Chainmail would not remain simply a wargame for long. Gygax and Dave Arneson began collaborating on an expansion of Chainmail's "Fantasy Supplement" section, which included rules for wizards, heroes, and fantastic creatures. That collaboration produced Dungeons and Dragons, published in 1974. D&D explicitly references and builds upon Chainmail in its original rules, and the combat mechanics descended directly from the parent game.
Without Chainmail, no D&D. Without D&D, the tabletop RPG industry does not exist in its current form. The video game RPG genre traces its lineage through D&D back to Chainmail. This is a document with genuine historical significance to a multi-billion dollar cultural domain.

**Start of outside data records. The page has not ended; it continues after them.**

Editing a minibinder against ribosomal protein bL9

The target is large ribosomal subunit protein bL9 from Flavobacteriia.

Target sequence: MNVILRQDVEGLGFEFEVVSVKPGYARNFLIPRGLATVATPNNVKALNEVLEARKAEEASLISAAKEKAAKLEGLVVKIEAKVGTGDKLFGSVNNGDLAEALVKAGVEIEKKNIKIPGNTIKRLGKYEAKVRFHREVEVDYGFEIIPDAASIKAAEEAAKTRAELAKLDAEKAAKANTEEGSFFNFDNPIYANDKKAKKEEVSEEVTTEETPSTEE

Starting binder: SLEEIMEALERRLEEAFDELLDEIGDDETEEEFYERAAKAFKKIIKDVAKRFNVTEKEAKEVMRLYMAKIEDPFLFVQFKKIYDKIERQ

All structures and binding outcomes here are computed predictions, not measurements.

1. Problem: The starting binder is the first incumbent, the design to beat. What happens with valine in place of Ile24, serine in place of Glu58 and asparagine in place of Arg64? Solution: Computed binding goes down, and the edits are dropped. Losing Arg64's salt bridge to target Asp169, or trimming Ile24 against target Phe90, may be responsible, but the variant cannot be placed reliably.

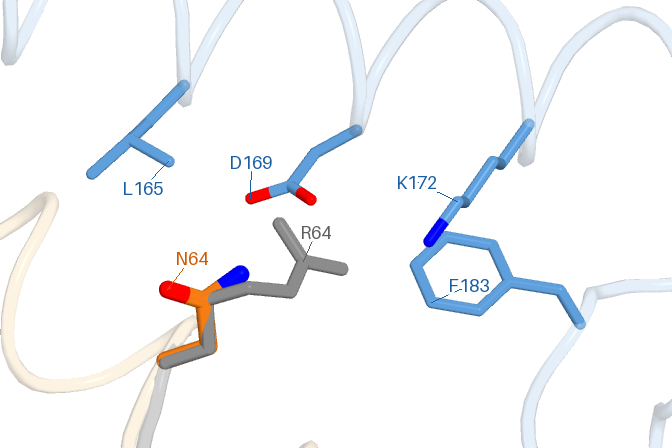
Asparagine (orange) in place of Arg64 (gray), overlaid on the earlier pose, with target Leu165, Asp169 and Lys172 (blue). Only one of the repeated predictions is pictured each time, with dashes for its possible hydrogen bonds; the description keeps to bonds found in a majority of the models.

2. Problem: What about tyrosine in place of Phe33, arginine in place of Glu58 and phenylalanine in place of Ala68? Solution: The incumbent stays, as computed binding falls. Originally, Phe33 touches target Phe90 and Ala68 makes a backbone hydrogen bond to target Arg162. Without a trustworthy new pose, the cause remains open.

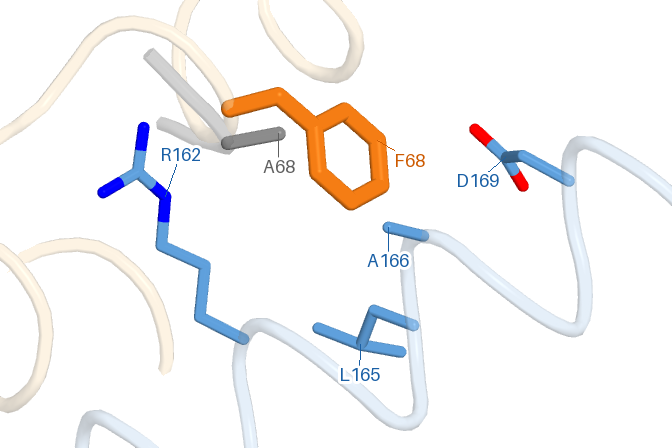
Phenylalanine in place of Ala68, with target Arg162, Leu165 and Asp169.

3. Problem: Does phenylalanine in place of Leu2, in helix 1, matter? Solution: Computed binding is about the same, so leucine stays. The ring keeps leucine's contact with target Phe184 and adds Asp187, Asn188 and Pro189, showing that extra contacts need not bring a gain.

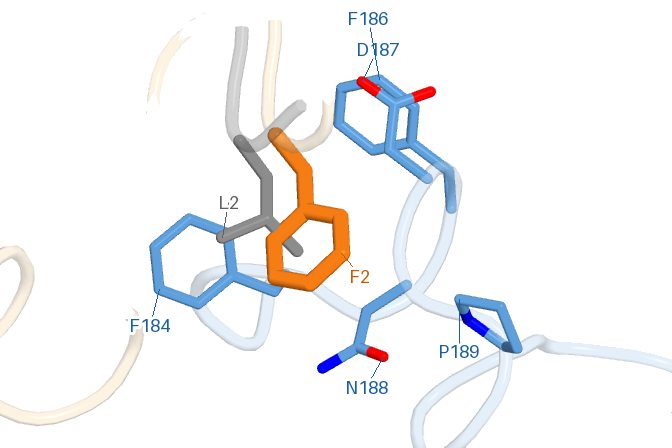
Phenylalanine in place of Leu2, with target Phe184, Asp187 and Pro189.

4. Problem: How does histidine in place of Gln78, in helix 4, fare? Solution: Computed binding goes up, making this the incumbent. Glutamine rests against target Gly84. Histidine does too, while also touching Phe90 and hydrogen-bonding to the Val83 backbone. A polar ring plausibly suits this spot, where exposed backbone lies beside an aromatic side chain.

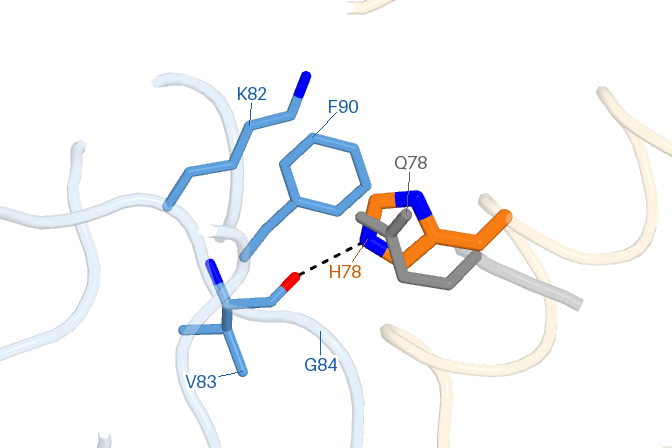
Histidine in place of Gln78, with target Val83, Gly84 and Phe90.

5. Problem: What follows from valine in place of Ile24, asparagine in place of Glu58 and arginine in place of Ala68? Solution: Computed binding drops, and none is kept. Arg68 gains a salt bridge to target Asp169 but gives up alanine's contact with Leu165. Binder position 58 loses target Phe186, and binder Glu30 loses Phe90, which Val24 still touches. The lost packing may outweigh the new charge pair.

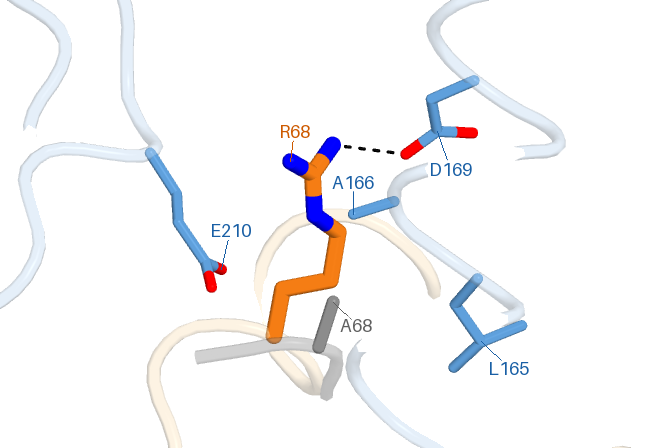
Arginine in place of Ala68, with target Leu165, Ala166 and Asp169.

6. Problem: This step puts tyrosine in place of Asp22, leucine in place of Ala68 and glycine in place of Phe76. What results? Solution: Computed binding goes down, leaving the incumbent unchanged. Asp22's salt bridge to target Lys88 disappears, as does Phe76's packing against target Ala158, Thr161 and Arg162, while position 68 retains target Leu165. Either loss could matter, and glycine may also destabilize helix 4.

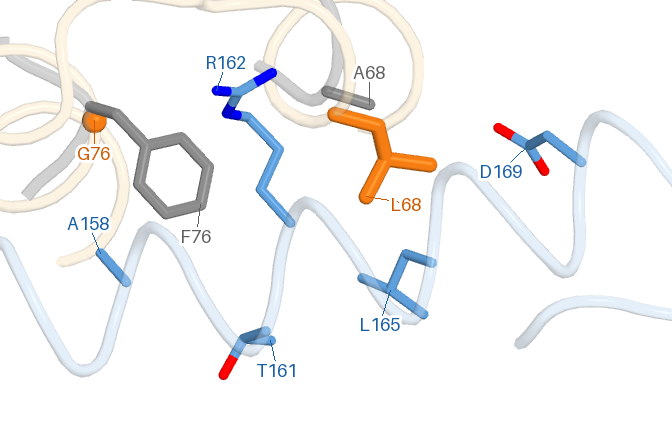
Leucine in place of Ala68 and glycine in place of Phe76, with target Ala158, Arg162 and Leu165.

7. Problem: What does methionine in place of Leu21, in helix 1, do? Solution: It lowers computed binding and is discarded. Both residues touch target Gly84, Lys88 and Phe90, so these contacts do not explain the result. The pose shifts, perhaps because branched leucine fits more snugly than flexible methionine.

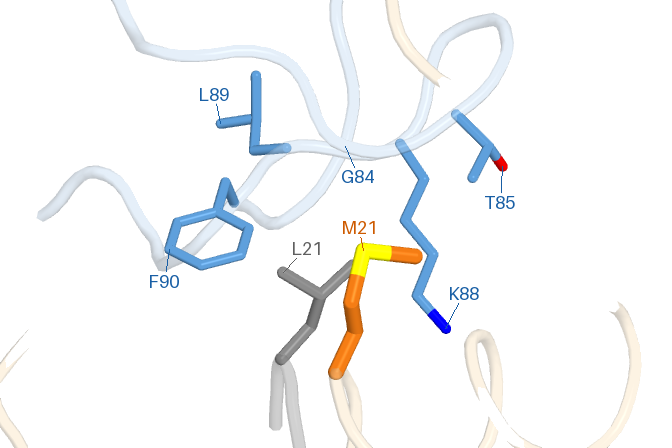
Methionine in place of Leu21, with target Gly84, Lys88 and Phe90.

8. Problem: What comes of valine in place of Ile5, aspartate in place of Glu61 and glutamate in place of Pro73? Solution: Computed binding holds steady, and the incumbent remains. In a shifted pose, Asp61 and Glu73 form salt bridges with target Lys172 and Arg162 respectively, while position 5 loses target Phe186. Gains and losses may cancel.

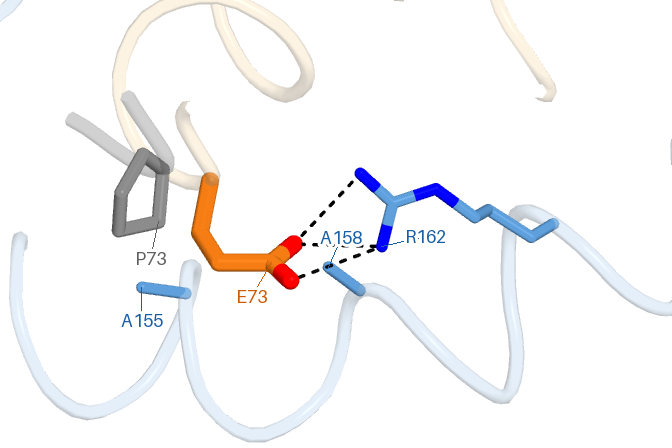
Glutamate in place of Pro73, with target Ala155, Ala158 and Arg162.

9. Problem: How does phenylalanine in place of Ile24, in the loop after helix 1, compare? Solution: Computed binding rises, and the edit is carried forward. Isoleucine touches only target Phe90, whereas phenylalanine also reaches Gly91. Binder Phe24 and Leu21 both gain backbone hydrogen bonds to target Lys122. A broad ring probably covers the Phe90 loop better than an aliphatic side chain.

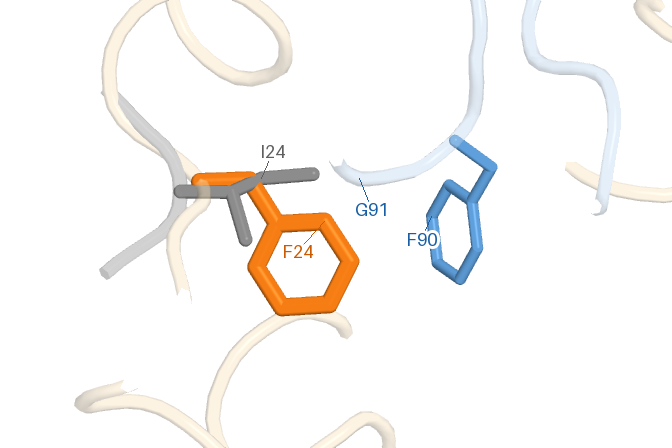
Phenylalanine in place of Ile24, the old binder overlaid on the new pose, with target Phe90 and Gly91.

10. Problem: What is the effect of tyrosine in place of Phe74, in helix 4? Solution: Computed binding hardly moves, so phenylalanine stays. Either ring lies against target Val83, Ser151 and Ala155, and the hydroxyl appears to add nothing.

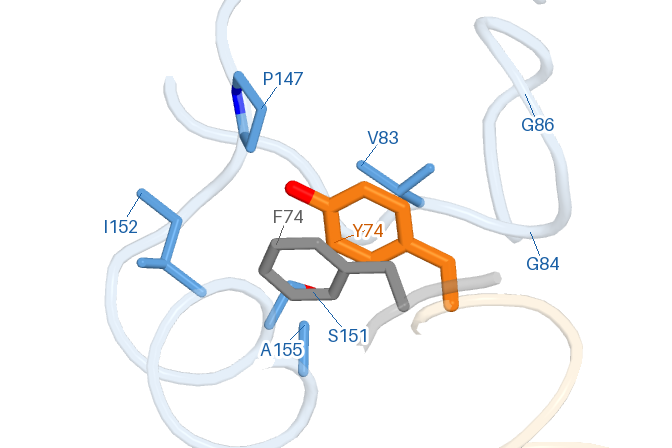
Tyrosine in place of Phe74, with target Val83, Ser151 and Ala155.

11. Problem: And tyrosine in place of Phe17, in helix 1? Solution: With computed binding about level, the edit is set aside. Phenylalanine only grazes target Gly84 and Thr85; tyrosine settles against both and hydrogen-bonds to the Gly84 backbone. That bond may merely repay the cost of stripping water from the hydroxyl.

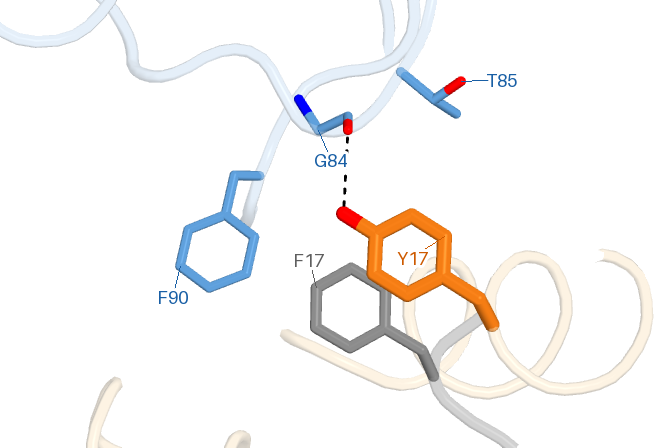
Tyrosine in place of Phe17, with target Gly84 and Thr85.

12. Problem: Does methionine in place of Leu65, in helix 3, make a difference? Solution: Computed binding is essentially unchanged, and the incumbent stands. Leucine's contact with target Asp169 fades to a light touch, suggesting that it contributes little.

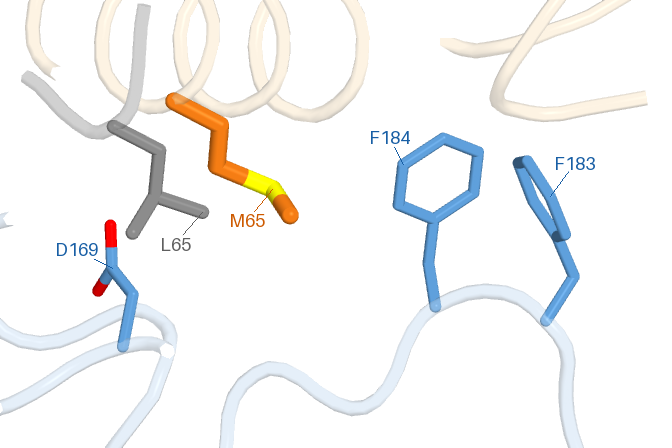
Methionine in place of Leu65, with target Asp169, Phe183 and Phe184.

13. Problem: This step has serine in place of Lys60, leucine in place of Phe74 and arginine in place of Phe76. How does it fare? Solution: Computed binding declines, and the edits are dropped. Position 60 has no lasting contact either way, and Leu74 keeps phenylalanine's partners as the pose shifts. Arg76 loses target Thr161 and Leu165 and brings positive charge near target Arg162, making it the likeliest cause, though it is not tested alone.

First Printing Identification
Guidon Games published three printings of Chainmail before TSR (Gygax's own company) took over publication and released further editions. First printing identification:
Cover: Brown staple-bound booklet with a knight illustration
Guidon Games copyright and address on the book
52 pages in the first printing
No revision marks distinguishing it from later printings
Printed circa 1971 (copyright date)
Distinguishing first from subsequent Guidon Games printings requires examination of specific text details and reference to documented bibliographic research from the gaming history community. Resources like the Acaeum (a reference site for early D&D and related games) provide detailed printing identification guides.
The Fantasy Supplement
Chainmail's Fantasy Supplement is the section that directly gave birth to D&D. It introduced:
Wizards (with spells)
Heroes and super-heroes (powerful individual fighters)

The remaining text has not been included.